▶ [PROBLEM TO WORK ON] Copy out each line below in which the string "What" appears.

━━━━━━━━

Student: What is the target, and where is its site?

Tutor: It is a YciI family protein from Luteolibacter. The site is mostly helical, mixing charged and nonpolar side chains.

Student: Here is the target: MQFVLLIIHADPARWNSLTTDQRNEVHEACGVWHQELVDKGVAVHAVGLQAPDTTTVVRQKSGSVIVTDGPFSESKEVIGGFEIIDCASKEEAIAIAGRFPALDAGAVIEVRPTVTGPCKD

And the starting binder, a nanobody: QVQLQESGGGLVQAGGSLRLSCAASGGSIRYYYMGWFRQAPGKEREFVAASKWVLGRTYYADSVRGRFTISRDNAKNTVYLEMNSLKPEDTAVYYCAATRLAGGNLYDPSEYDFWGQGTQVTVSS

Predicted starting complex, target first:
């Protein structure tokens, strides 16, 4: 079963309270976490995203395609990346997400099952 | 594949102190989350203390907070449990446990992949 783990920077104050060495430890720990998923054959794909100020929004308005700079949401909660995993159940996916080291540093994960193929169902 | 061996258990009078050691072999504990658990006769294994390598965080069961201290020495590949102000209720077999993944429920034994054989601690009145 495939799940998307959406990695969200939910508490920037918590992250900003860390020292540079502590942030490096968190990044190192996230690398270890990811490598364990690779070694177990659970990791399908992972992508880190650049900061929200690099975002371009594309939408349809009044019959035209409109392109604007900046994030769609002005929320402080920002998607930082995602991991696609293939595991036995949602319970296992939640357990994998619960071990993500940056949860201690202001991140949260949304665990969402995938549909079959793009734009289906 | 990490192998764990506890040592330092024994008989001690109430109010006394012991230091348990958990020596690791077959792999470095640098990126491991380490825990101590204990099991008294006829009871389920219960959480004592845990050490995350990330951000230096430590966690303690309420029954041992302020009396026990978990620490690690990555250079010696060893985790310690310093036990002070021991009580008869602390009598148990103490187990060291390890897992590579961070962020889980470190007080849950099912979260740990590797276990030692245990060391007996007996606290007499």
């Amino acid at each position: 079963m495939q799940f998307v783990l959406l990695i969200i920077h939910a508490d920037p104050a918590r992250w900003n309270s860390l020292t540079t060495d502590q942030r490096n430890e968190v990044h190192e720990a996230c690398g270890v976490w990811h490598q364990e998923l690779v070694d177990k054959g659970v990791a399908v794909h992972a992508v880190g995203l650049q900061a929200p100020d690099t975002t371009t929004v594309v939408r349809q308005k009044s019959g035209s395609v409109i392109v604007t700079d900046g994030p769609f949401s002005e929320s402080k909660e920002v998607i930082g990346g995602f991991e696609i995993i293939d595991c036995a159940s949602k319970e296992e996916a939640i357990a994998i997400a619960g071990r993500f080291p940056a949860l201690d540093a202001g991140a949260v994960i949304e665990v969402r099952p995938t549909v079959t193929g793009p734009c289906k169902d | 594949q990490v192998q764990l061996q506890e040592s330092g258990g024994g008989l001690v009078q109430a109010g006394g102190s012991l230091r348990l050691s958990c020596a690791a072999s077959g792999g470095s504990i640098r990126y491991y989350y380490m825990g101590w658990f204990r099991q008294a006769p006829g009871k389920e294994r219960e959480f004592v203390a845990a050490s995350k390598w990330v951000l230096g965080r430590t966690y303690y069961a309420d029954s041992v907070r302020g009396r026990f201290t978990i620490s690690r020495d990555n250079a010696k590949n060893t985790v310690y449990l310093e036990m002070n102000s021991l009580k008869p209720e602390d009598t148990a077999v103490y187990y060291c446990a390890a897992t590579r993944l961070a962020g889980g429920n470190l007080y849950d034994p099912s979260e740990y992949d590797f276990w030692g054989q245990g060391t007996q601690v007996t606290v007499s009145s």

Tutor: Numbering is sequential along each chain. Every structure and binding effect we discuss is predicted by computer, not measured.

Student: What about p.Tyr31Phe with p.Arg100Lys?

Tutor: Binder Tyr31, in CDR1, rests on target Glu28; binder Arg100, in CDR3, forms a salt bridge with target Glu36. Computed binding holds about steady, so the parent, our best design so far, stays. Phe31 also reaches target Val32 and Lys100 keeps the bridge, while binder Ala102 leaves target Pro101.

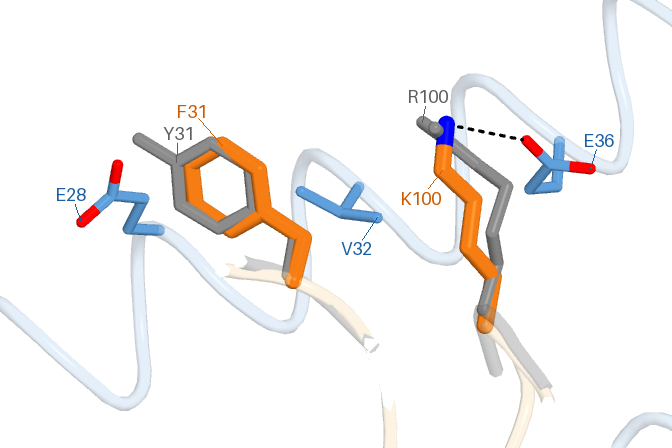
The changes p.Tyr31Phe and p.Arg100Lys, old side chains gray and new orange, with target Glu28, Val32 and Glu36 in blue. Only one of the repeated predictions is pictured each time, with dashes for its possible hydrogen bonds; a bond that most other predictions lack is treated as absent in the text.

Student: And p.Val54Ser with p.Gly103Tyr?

━━━━━━━━

▶ [FINAL ANSWER]
Student: What is the target, and where is its site?
Student: What about p.Tyr31Phe with p.Arg100Lys?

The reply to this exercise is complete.